这时,老二秦墨不知从何处踱步过来,斯文地扶了扶眼镜,温声开口:“这位乡亲,你可知往年这个时候,平阳州府因腹泻痢疾要死多少人?”
他语气平和,却字字诛心:“甜水井的水,刷马桶的、洗下水的都往里倒,你喝得下去,你家的老人孩子喝得下去?我姐姐心善,自掏腰包建净水塔,分文不取让你们用干净水,你倒在这里煽动人心?”
他微微一笑,那笑意却未达眼底:“既然你觉得旧井好,那从今日起,你们这几户的粮牌,就留着去旧井那边打水喝吧。净水塔的水,你们不配用。”

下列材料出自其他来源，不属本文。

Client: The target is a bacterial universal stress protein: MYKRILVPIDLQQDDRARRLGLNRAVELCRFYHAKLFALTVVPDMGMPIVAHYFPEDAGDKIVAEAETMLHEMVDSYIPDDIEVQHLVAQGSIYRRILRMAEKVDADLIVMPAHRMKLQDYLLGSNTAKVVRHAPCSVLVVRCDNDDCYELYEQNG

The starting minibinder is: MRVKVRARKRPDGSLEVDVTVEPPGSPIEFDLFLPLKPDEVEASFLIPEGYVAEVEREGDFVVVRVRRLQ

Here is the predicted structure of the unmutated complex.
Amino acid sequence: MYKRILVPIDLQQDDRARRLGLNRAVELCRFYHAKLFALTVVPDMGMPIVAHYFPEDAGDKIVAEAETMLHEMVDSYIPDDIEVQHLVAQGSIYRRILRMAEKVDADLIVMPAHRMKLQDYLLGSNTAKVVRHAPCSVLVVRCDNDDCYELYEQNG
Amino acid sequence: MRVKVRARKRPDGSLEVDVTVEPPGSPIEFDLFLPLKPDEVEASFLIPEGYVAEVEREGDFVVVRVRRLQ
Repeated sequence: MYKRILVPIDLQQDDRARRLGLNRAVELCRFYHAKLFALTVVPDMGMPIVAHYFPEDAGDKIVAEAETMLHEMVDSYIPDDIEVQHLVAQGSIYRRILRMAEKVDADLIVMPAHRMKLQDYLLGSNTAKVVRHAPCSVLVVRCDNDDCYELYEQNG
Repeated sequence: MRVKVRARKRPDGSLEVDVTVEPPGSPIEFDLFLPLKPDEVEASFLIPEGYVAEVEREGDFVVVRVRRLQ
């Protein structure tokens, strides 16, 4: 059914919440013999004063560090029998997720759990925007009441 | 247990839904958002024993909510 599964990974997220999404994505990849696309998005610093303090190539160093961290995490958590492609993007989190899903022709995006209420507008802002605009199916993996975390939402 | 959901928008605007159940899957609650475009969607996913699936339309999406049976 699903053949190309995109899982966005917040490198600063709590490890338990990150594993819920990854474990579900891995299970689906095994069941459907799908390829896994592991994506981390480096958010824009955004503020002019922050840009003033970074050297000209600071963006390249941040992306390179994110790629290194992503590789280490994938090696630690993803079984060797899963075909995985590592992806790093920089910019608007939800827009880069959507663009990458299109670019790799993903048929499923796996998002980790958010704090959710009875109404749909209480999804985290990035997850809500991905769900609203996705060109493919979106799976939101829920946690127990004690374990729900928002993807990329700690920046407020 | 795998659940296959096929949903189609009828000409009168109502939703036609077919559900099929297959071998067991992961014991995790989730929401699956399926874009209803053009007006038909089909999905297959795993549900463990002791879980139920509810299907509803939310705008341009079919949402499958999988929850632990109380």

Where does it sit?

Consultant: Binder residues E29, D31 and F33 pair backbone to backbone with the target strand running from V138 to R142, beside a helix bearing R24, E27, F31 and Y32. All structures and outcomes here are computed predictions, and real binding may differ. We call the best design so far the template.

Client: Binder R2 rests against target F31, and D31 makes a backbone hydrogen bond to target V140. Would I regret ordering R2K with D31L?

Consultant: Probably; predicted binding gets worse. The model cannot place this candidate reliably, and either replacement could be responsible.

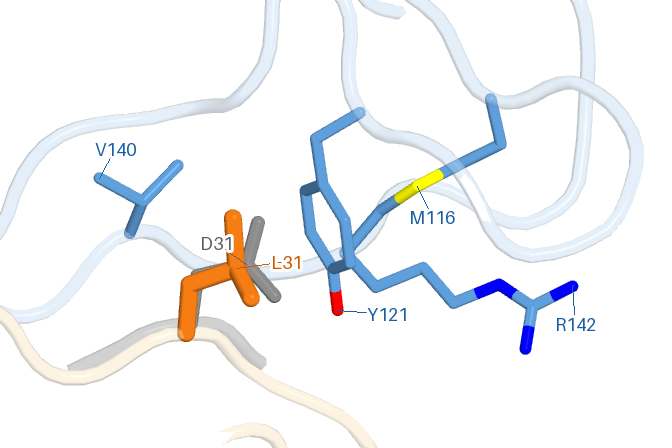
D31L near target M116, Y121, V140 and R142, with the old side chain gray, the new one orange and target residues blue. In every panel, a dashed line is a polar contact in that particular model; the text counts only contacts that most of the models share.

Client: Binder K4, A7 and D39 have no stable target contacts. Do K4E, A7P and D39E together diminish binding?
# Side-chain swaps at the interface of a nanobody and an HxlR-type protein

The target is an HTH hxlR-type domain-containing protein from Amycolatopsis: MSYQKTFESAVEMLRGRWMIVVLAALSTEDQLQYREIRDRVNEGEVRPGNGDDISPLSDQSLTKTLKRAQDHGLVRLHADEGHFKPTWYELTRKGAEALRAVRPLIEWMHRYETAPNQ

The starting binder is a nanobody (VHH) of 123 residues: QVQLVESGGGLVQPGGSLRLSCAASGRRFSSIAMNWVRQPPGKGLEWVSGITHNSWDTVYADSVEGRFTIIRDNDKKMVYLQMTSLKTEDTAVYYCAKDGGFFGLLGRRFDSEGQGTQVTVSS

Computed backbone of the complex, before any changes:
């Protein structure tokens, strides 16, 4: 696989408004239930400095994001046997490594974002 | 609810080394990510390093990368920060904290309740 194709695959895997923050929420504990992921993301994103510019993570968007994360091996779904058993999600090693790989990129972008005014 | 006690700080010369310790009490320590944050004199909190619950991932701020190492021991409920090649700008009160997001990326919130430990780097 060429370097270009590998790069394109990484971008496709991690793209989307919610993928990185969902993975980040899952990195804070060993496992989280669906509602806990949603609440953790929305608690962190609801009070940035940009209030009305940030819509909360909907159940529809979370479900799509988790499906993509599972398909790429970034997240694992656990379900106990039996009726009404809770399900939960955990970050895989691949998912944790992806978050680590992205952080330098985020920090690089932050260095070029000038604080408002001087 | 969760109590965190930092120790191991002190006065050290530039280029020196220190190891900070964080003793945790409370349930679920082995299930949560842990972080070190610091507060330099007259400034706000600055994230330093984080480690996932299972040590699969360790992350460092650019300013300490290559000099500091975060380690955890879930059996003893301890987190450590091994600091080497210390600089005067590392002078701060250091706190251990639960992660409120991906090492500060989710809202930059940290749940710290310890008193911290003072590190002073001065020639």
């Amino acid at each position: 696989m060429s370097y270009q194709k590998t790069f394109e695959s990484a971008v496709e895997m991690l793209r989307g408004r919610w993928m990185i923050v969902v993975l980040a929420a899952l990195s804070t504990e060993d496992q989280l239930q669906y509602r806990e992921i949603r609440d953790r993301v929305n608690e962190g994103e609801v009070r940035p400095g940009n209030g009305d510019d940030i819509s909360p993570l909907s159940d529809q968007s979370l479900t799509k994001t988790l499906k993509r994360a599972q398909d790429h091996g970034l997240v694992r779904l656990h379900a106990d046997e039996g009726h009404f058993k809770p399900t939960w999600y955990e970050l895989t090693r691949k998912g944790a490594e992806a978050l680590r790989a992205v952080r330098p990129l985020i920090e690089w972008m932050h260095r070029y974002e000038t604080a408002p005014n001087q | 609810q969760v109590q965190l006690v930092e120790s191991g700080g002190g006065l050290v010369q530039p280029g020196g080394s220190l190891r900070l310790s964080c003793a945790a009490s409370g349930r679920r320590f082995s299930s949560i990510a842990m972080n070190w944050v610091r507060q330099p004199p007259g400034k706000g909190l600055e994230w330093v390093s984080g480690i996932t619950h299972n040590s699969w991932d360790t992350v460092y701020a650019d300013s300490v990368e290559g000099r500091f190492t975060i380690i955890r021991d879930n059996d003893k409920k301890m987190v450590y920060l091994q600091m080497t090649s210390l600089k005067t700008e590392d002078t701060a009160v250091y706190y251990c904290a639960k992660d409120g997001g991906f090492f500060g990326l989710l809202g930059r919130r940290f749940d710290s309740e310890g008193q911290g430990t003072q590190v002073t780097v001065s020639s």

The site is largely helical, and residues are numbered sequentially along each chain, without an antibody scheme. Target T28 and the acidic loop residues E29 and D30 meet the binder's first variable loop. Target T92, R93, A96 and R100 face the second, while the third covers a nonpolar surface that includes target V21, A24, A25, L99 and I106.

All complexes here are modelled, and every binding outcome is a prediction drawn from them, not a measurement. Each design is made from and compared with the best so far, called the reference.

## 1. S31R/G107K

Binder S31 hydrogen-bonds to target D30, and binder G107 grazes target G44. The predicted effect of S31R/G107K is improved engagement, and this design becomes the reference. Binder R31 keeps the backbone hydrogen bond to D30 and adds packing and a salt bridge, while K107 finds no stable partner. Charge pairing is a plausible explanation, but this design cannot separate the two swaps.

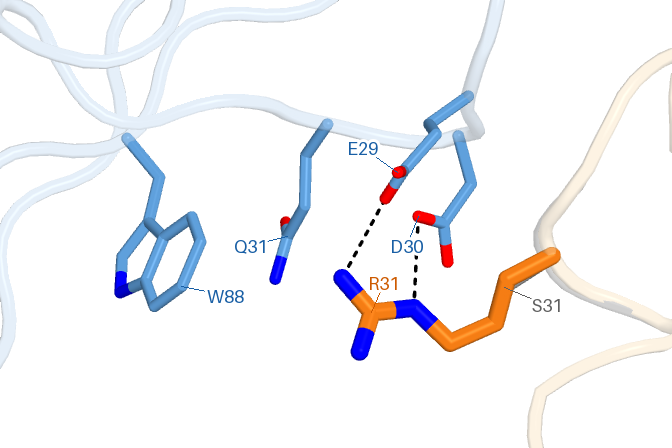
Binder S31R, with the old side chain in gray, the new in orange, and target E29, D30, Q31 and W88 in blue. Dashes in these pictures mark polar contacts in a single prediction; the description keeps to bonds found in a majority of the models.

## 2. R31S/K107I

“不、不能啊!”乡绅顿时慌了。他可是听说了,宛平发的粮,那是实打实的精米白面!没了领粮资格,全家都得饿死!
“我们错了!我们再不敢乱说了!求老爷开恩,求神女开恩啊!”
秦墨不再看他,转身对围观百姓扬声道:“诸位乡亲,净水塔的水,是经过七道过滤消毒的活水。公共卫厕每日有人清扫消毒,为的是不让疫病横行。这一切,都是我姐姐为州府百姓筹谋的福泽。”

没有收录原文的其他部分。